We need to continue implementing Security Council Resolution 1325 and redouble our efforts to implement Council Resolution 2475.  We must support the secretary-general’s various COVID-19 policy briefs on gender, people with disabilities, and other vulnerable and marginalized groups.  These groups must be included as decision-makers at all levels, following the principle of “nothing about us without us.”

And countries must be held accountable for upholding their human rights obligations.  No country should be allowed to use COVID-19 as an excuse to violate human rights or fundamental freedoms.  We also call for all countries to combat misinformation on vaccines.  If we don’t, we seriously jeopardize our mission.

Even as we expand access to safe and effective vaccines, we know that COVID-19 outbreaks are likely to occur in the years to come.  The ongoing expert investigation about the origins of this pandemic – and the report that will be issued – must be independent, with findings based on science and facts and free from interference.

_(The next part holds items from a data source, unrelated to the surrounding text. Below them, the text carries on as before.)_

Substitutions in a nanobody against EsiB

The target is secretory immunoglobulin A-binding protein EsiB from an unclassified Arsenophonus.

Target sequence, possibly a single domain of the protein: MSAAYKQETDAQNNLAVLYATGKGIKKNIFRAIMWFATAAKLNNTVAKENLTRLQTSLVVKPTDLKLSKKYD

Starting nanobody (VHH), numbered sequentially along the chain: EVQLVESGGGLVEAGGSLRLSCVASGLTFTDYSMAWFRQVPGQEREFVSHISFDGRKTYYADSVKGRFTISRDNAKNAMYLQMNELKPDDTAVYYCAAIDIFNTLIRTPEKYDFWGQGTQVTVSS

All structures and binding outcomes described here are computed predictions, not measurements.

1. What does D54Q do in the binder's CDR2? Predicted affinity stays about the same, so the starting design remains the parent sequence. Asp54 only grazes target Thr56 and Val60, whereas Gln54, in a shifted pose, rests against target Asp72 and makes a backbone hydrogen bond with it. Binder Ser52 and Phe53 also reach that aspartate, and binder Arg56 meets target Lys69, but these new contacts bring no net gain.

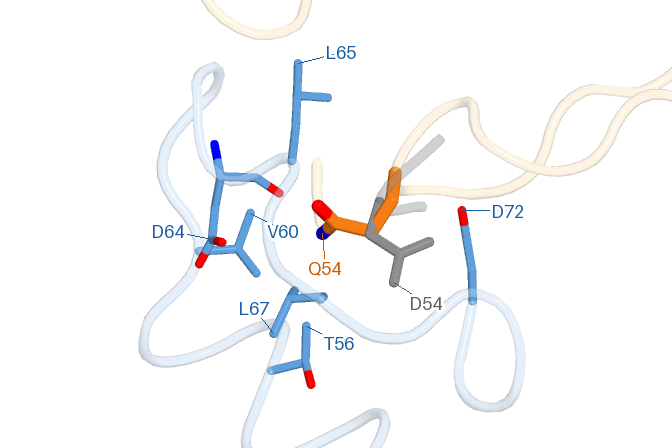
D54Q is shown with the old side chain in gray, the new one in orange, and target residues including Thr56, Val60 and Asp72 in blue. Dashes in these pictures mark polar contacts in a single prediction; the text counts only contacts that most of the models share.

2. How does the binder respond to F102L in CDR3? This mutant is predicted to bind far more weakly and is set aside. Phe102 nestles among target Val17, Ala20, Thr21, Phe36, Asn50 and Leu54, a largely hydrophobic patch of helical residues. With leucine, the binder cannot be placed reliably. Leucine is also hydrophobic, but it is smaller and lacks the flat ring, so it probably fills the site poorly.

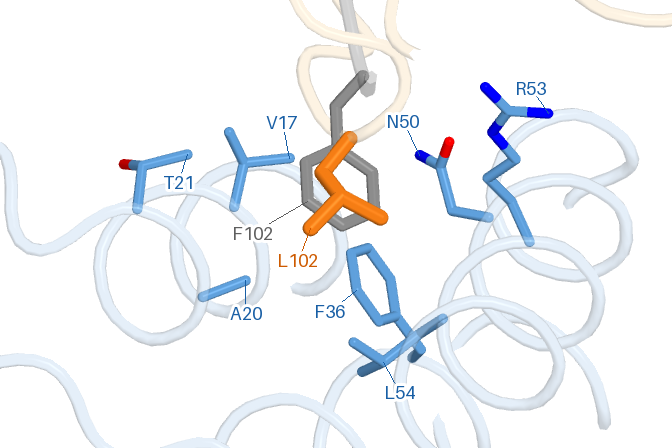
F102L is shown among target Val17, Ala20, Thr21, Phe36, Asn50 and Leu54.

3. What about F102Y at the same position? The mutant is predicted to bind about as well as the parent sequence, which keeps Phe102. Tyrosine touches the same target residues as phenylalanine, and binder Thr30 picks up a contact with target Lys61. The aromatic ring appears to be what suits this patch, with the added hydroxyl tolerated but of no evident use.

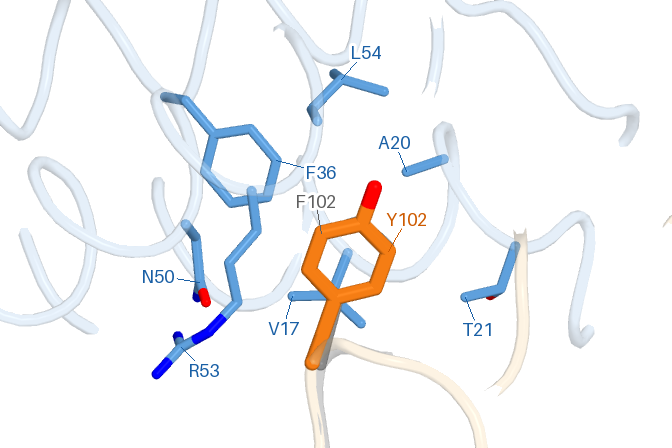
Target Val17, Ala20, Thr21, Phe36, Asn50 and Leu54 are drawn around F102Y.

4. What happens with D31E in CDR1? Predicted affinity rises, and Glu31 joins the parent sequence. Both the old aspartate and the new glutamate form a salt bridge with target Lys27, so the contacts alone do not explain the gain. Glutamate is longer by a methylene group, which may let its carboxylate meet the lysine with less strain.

To better understand this pandemic and prepare for the next one, all countries must make available all data from the earliest days of any outbreak.  And going forward, all countries should participate in a transparent and robust process for preventing and responding to health emergencies, so the world learns as much as possible as soon as possible.  Transparency, information sharing, access for international experts – these must be the hallmarks of our common approach to what is truly a global challenge.

The language in Resolution 2532 remains as relevant now as when it was adopted in July of 2020.  Conflict-affected countries weakened by war, violence, and poor health infrastructure remain highly vulnerable to pandemics and other illnesses that can be prevented by immunizations.  And this pandemic has worsened already dire humanitarian and political crises, contributing to unprecedented levels of need.

Organizing and implementing mass vaccination campaigns amid violence and conflict we know will be immensely difficult.  But we have to do it, to prevent humanitarian crises from getting worse and to stop the pandemic’s secondary impacts from degrading fragile political situations.

As President Biden has made clear, the United States will work as a partner to address global challenges.  This pandemic is one of those challenges.  And it gives us an opportunity, not only to get through the current crisis, but also to become more prepared and more resilient for the future.

Thank you, and I’m grateful to be able to work with all of you on the challenge that affects all of us.